What is required: Look below for the line with "The first variant"; begin the copy there and stop after the line with "S to M at position 100 near", keeping the text exact and the pictures out.

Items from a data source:
◇ ◇ ◇ ◇ ◇

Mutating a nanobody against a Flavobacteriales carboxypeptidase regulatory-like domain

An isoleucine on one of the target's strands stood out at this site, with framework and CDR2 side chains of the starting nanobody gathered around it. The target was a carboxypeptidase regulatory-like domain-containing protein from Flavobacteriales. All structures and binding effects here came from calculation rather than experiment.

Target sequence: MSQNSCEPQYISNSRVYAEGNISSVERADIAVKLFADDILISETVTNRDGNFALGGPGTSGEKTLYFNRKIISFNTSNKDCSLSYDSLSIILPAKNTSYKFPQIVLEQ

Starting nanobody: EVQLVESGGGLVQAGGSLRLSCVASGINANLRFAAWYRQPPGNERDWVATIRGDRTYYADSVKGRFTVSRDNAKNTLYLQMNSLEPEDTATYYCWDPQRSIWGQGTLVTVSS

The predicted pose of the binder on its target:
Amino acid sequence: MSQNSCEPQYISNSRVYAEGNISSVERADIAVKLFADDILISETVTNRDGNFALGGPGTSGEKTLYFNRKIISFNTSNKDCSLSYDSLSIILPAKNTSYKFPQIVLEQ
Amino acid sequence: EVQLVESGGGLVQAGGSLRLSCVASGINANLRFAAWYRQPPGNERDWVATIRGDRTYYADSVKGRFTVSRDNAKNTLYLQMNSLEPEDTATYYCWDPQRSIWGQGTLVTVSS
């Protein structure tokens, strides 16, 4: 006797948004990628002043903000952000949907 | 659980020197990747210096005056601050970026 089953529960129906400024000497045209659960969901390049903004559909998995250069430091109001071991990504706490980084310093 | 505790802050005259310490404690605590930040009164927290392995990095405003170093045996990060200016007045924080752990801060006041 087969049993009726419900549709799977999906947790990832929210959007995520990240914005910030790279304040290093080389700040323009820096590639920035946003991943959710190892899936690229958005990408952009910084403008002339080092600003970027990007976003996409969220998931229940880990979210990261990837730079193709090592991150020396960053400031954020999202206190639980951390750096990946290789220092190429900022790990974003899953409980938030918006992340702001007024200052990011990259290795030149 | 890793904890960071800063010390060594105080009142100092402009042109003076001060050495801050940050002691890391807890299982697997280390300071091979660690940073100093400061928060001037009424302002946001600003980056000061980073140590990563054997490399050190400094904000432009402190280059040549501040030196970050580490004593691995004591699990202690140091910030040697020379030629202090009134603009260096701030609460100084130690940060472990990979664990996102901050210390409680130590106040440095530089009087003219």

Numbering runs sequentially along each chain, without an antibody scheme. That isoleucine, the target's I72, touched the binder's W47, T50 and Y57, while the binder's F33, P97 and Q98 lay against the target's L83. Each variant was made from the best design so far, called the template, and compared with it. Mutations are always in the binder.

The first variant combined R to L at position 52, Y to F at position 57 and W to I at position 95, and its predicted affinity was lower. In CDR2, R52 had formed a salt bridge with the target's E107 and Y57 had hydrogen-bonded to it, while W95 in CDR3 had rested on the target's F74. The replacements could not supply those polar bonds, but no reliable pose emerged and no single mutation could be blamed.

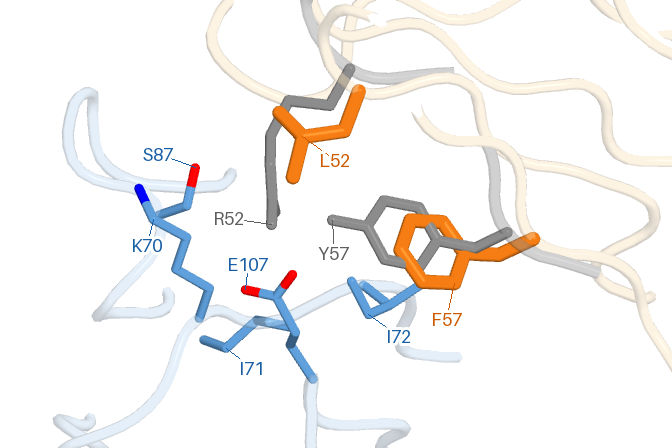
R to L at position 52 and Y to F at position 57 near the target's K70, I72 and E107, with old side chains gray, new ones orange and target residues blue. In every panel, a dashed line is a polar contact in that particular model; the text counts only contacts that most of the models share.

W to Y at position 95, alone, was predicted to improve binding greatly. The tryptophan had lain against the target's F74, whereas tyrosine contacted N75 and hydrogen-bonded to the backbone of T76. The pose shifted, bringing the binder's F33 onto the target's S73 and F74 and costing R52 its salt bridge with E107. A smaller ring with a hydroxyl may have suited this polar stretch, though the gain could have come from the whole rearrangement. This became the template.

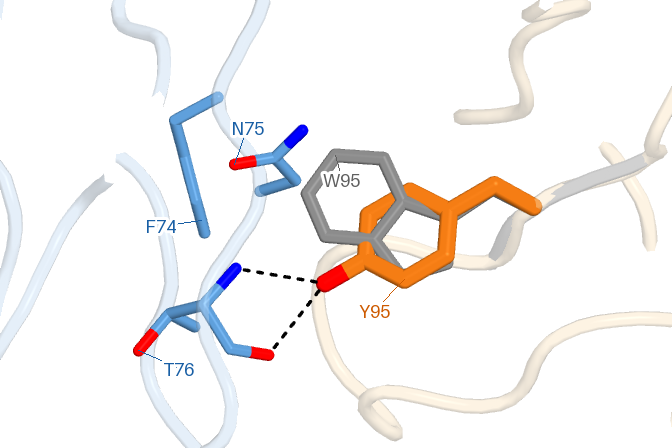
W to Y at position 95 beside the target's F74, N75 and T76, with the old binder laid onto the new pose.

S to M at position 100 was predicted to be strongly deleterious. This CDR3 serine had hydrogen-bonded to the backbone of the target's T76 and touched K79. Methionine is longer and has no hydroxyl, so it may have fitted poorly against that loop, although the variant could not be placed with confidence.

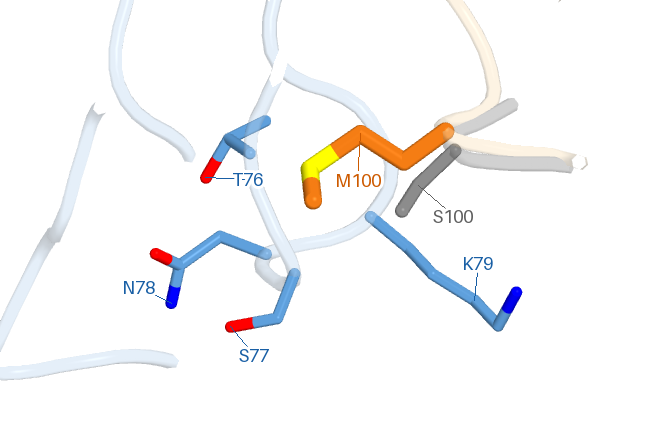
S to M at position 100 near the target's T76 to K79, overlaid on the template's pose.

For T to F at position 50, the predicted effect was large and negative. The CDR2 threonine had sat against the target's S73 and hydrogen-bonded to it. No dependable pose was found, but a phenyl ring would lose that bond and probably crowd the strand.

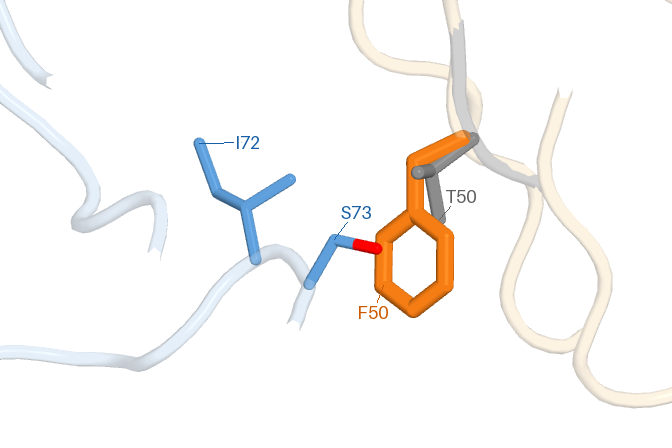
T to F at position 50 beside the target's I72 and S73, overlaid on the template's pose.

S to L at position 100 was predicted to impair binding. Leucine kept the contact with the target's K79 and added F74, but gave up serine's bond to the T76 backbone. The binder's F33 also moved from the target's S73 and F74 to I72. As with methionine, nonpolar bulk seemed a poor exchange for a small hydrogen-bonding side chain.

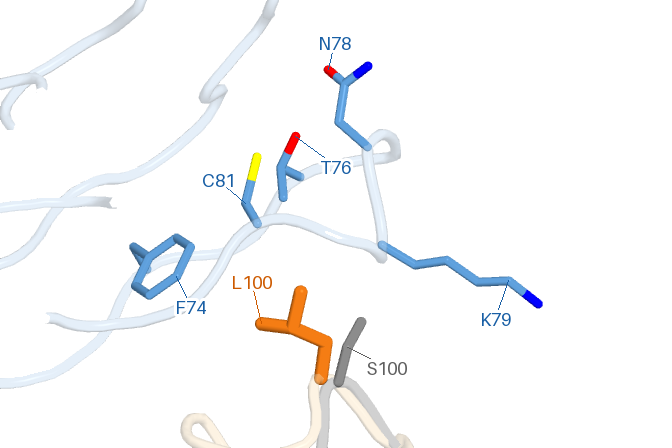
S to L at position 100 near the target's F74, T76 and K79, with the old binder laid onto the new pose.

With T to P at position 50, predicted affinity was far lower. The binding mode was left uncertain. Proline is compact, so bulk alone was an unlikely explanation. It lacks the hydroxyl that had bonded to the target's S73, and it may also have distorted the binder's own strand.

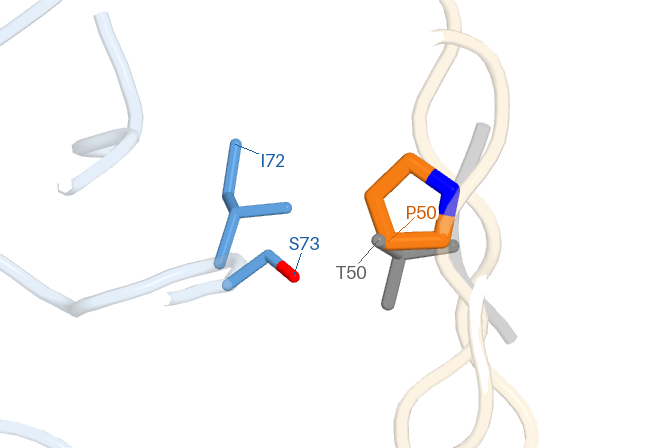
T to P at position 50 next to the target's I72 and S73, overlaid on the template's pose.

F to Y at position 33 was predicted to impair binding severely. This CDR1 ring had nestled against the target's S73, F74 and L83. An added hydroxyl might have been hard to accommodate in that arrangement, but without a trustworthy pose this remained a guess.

◇ ◇ ◇ ◇ ◇

Written reply:
The first variant combined R to L at position 52, Y to F at position 57 and W to I at position 95, and its predicted affinity was lower. In CDR2, R52 had formed a salt bridge with the target's E107 and Y57 had hydrogen-bonded to it, while W95 in CDR3 had rested on the target's F74. The replacements could not supply those polar bonds, but no reliable pose emerged and no single mutation could be blamed.

R to L at position 52 and Y to F at position 57 near the target's K70, I72 and E107, with old side chains gray, new ones orange and target residues blue. In every panel, a dashed line is a polar contact in that particular model; the text counts only contacts that most of the models share.

W to Y at position 95, alone, was predicted to improve binding greatly. The tryptophan had lain against the target's F74, whereas tyrosine contacted N75 and hydrogen-bonded to the backbone of T76. The pose shifted, bringing the binder's F33 onto the target's S73 and F74 and costing R52 its salt bridge with E107. A smaller ring with a hydroxyl may have suited this polar stretch, though the gain could have come from the whole rearrangement. This became the template.

W to Y at position 95 beside the target's F74, N75 and T76, with the old binder laid onto the new pose.

S to M at position 100 was predicted to be strongly deleterious. This CDR3 serine had hydrogen-bonded to the backbone of the target's T76 and touched K79. Methionine is longer and has no hydroxyl, so it may have fitted poorly against that loop, although the variant could not be placed with confidence.

S to M at position 100 near the target's T76 to K79, overlaid on the template's pose.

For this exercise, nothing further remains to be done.